Musikalische Bildung als Prozess und Handlungsfeld
Mit Rainer Treptow (2012) lässt sich der Begriff der Kulturellen Bildung in zwei Aspekte differenzieren. Auf subjekttheoretischer Seite bezeichnet dieser in einem weiten Verständnis „Gestaltungs- und Aneignungsverläufe von Menschen im Umgang mit Gegenständen, mit Körperlichkeit und mit symbolischem Ausdruck“ (Treptow 2012:143f.). Zentral ist dabei die Verbindung von Selbsttätigkeit von Subjekten im aktiven Mitvollziehen und Gestalten und die Verständigung mit Anderen (vgl. ebd.). D.h. Bildungsprozesse sind immer vom Subjekt selbst zu durchlaufen und vollziehen sich dabei in Auseinandersetzung mit Anderen bzw. mit kulturellen Überlieferungen (vgl.
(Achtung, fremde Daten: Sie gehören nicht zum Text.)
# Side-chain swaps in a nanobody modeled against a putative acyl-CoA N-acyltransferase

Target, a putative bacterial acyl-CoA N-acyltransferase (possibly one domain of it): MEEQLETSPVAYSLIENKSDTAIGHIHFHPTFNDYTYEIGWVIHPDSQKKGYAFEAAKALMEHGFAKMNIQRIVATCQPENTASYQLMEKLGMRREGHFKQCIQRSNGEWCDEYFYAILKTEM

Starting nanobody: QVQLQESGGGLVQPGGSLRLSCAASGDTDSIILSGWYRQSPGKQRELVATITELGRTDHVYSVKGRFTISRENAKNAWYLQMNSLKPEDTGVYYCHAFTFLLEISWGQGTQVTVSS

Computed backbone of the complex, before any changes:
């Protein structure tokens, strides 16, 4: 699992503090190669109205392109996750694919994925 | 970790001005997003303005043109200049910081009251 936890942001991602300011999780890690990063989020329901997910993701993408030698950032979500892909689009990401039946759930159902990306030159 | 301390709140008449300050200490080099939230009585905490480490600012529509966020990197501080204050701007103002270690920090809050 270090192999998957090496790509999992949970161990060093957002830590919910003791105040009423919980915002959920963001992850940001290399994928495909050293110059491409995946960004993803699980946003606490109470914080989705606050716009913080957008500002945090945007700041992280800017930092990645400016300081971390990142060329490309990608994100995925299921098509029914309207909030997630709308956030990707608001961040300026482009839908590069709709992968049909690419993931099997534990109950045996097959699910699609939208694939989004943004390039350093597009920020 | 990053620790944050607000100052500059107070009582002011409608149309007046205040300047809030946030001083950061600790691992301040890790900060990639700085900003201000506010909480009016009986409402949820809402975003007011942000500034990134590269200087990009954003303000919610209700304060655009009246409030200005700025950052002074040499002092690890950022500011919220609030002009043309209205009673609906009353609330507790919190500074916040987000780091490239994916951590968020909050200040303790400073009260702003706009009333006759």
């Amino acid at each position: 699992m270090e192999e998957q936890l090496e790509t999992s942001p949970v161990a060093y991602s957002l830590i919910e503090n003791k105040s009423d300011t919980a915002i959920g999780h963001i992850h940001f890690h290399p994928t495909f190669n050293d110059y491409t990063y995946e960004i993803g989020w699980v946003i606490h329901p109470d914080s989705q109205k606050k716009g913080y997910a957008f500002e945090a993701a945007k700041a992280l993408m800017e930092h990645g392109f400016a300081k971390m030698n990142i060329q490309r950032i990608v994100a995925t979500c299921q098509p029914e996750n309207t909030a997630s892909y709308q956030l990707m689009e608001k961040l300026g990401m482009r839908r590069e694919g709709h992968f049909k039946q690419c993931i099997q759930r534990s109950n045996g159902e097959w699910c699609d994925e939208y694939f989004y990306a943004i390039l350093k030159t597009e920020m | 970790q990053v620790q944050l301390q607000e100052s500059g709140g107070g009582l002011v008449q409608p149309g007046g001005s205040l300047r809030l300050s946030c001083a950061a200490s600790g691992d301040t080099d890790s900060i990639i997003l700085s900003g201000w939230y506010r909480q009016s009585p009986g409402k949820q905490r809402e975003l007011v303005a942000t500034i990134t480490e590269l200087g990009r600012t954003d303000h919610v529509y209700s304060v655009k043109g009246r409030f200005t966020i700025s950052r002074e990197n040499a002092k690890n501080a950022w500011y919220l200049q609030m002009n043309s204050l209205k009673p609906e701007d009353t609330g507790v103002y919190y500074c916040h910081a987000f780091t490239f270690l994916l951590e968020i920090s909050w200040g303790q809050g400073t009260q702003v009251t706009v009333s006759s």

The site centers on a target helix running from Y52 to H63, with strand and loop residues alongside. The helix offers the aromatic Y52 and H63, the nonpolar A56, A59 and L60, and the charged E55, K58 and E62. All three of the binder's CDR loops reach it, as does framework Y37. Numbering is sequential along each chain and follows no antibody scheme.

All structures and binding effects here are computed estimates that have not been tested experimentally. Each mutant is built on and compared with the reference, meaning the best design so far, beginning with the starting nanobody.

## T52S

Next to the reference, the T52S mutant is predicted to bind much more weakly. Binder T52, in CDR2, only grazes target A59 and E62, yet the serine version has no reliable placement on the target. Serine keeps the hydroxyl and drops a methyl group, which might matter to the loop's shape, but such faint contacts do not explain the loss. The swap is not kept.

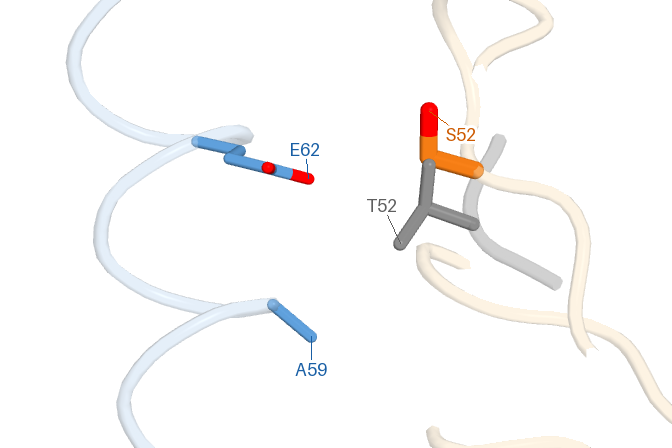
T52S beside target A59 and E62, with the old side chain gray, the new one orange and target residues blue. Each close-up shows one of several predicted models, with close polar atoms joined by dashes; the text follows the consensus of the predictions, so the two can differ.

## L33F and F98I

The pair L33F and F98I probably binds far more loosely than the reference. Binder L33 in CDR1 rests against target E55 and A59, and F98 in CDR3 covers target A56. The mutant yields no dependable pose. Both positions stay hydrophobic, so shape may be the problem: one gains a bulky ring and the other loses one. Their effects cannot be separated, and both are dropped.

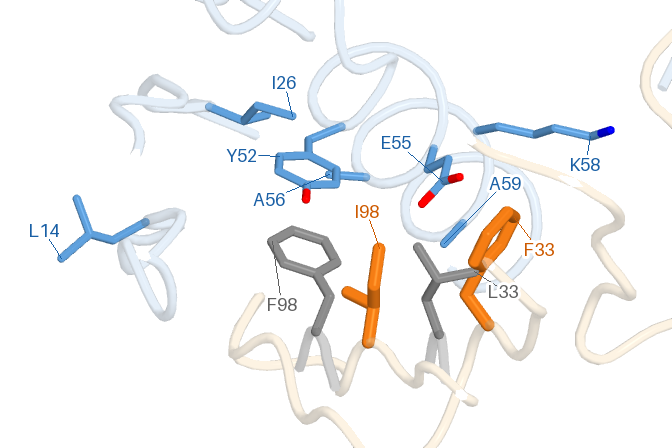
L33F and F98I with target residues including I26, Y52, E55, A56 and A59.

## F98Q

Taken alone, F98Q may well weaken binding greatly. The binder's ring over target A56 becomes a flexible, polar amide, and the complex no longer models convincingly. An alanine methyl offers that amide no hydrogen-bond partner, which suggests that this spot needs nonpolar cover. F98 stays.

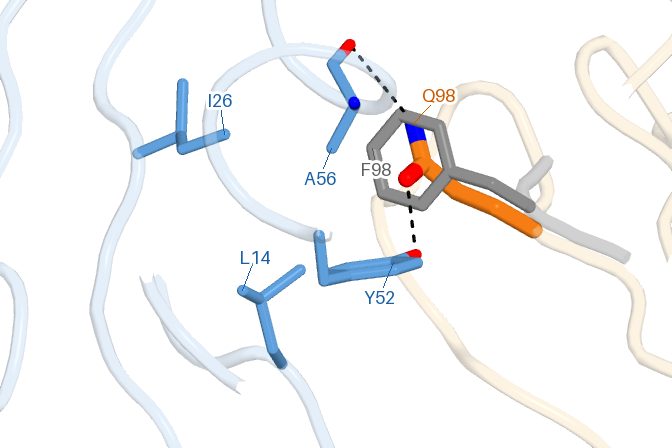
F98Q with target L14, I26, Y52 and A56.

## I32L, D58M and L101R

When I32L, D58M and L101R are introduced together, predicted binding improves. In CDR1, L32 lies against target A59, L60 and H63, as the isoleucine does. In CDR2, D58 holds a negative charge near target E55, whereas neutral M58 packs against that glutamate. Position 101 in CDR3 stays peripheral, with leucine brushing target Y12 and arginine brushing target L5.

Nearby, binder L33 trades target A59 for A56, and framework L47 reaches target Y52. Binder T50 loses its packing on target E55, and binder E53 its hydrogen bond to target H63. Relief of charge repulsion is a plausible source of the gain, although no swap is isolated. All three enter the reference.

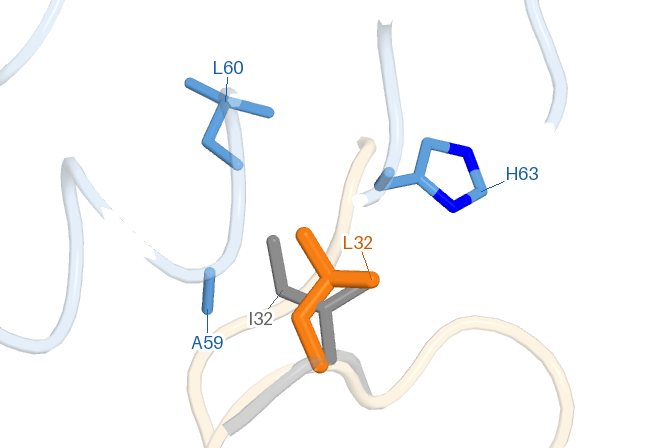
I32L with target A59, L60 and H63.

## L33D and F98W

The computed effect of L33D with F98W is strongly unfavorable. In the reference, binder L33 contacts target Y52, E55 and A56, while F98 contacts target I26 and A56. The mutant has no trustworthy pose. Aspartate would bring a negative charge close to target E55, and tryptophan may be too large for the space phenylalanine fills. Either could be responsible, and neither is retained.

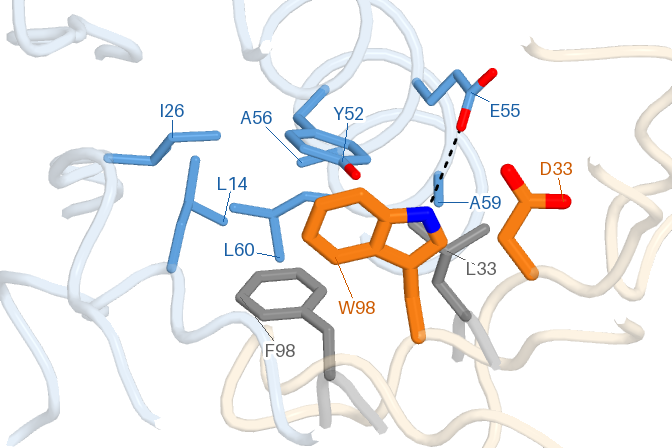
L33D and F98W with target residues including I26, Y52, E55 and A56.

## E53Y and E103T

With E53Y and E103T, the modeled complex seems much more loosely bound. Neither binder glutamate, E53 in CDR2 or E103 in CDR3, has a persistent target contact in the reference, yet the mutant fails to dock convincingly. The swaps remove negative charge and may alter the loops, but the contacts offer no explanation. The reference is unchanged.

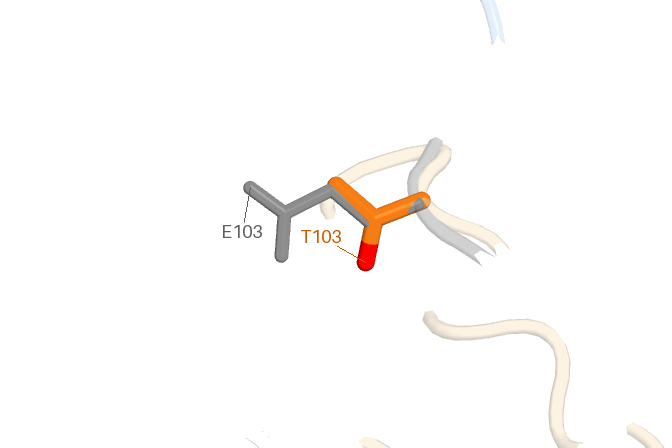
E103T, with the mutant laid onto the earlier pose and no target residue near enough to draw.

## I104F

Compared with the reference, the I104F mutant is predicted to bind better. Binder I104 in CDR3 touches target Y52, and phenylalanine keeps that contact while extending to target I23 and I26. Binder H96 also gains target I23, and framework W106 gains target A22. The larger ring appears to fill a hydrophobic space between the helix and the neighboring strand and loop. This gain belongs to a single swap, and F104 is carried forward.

Rolle 2011:47). Dadurch werden subjektive Wahrnehmungs-, Deutungs- und Wissensbestände, so Treptow (2012) weiter, differenziert. Es geht somit um eine Veränderung beim Subjekt, um einen „Entwicklungsverlauf der Person“ (Treptow 2012:154) durch die selbsttätige Auseinandersetzung mit Musik. Konkreter ergeben sich Bildungsprozesse im Umgang mit Musik nach Christian Rolle (2011) durch ästhetische Erfahrungen. Diese ergeben sich durch eine sinnliche Wahrnehmung musikalischer Gegenstände – rezeptiv oder produktiv –, was zum Erleben der eigenen Person führt und in eine Reflexion des Erlebten mündet, womit „veränderte Möglichkeiten der Selbst- und Weltbeschreibung“ (Rolle 2011:47) einhergehen. Konstitutiv für Bildungsprozesse ist dabei für Treptow (2012) der Umgang mit Fremdheit, was sich hier auf bislang noch nicht gemachte Erfahrungen im Umgang mit Musik beziehen lässt (vgl. auch Rolle 2011). Dadurch entsteht für Subjekte die Herausforderung, Wahrnehmungsgewohnheiten und Vertrautheitswissen zu bestätigen, zu verändern oder zu hinterfragen (vgl. Treptow 2012:145). Insofern sind es insbesondere neue Erfahrungen mit musikalischen Gegenständen, die als zentral für ästhetische und kulturelle Bildungsprozesse zu erachten sind.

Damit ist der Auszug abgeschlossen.